With film artists and writers Fernando Arrabal and Roland Topor, he founded the Panic Movement, in which the group produced violent theatrical events designed to be shocking, to release destructive energies in search of peace and beauty. Jodorowsky directed several classic films in this style – The Holy Mountain, El Topo and Santa Sangre. He is also a mime artist and has written novels, poetry, short stories and more than 30 successful comic books with such highly regarded artists as Moebius and George Bess.

His latest novel starts with a three-day storm from which emerges a voluptuous and enormous alabaster goddess with white skin and white hair, as if Venus de Milo had leapt off her pedestal, turned into flesh and recovered her missing arms, ready to wrap them around men and turn them mad with lust.

This creature is pursued by mad chanting monks and surrounded by a cloud of green parrots, who call her Albina, or so it sounds to her rescuer and exact opposite, the earthly woman nicknamed Crabby.

Crabby was named Isaac by her father because his name was Abraham and his wife’s name was Sarah.

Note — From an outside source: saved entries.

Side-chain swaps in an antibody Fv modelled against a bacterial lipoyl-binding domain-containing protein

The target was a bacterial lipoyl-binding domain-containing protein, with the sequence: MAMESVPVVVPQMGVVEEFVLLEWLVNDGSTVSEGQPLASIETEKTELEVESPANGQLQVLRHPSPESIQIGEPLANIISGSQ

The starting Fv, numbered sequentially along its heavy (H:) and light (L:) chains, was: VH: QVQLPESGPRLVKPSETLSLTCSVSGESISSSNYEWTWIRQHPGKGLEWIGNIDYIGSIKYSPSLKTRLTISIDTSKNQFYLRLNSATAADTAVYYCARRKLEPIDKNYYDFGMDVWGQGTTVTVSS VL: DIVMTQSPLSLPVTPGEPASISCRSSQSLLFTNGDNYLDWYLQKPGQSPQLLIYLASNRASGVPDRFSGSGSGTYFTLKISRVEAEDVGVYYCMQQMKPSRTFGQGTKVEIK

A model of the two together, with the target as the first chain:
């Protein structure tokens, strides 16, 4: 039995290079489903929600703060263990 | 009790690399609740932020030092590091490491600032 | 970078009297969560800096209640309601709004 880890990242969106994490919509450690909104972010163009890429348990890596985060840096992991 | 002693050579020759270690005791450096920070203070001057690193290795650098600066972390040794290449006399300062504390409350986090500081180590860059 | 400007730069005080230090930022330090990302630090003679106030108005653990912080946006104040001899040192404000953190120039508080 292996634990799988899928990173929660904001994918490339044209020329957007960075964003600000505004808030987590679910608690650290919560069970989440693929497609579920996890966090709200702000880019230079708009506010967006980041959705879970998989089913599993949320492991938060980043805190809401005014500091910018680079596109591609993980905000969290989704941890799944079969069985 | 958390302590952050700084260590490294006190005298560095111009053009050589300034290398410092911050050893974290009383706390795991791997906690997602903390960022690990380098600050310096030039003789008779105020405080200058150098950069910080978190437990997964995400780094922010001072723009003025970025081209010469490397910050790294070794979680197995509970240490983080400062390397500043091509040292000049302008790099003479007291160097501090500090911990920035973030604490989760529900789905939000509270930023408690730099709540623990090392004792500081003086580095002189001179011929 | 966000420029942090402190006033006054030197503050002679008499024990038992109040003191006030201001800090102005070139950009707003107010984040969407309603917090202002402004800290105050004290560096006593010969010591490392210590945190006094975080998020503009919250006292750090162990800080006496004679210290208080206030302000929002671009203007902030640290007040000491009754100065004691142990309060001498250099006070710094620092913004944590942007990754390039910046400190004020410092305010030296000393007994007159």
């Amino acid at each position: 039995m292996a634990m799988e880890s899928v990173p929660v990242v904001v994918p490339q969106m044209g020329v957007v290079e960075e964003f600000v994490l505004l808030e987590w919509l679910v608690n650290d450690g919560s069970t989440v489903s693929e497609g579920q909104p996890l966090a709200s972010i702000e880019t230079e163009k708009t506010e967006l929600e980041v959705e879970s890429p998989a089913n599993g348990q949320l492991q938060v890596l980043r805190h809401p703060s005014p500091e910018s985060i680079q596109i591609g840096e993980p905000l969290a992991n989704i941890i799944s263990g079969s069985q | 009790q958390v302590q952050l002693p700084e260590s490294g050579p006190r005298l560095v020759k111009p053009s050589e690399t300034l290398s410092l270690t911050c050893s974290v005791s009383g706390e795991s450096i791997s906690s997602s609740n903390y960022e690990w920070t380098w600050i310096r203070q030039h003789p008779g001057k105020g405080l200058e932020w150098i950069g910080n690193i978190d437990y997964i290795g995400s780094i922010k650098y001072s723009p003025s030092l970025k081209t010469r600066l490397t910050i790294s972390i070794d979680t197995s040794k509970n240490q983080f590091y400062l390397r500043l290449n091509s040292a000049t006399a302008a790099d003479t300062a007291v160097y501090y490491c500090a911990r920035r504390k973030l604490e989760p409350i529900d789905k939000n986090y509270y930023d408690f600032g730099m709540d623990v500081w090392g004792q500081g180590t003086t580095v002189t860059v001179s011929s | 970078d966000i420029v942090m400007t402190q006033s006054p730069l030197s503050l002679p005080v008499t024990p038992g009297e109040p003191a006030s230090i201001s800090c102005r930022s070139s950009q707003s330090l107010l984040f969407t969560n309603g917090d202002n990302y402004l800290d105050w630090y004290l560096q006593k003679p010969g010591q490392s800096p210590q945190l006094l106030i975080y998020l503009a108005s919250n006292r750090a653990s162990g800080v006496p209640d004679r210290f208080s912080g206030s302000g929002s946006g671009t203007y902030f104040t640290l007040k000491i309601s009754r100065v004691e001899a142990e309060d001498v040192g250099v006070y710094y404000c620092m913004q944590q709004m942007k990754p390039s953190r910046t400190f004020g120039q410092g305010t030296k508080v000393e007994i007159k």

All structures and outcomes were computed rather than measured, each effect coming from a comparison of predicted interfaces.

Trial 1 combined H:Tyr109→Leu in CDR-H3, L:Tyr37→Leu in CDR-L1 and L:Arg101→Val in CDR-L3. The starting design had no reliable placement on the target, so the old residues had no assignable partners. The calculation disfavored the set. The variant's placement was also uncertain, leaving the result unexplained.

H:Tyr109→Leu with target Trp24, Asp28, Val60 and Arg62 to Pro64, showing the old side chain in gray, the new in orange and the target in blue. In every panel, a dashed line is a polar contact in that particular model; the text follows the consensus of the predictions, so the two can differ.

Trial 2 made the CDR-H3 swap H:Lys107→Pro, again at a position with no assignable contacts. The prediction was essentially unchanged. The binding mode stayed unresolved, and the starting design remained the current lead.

He obviously wanted a son, and the fact that the child was a girl did not deter him from naming her Isaac.

That’s just the beginning of the child’s unhappiness – she’s also ugly and very clever so that she does not fit in with her peers, and her life at home is not much better. Crabby rejects her father’s Bible stories, and instead fashions herself after Le Bossu (The Hunchback), a novel by Paul Feval. She walks bent like a hunchback and accepts the idea of “being an aggressive crab separated from others by a hard shell.”

This unlikely duo of Albina and Crabby form a bond of friendship and love, each giving the other what they seem to need and want.

Crabby nurtures Albina and teaches her how to live, and Albina blossoms and begins to dance, enticing the miners in the dusty little Chilean mining town of Iquique into a sexual frenzy. The two form a business partnership. Albina dances almost naked as she’s a goddess and feels no shame. Crabby provides homemade wine and kabobs.

Albina’s hypnotizing beauty turns the miners weak with desire, and then she bites them, turning the men into a pack of dogs in pursuit of the bitch goddess. When the city inspector, Drumfoot, becomes obsessed with Albina, the two have to flee for their lives into the desert on a bicycle built for two, aided by a dwarf hat-maker named Amato Delarosa, who falls in love with Crabby.

Their adventures in the desert are full of magic, horror and eventual success in obtaining the mystical elixir from a cactus that blooms once in 100 years and can restore Albina back into her real self, a caring, loving goddess and stop her from turning men into “beasts” or dogs.

The novel borrows many elements from Jodorowsky’s script for Frank Herberts sci-fi novel, Dune, which he never got to make. It was made instead by David Lynch and was not a commercial success.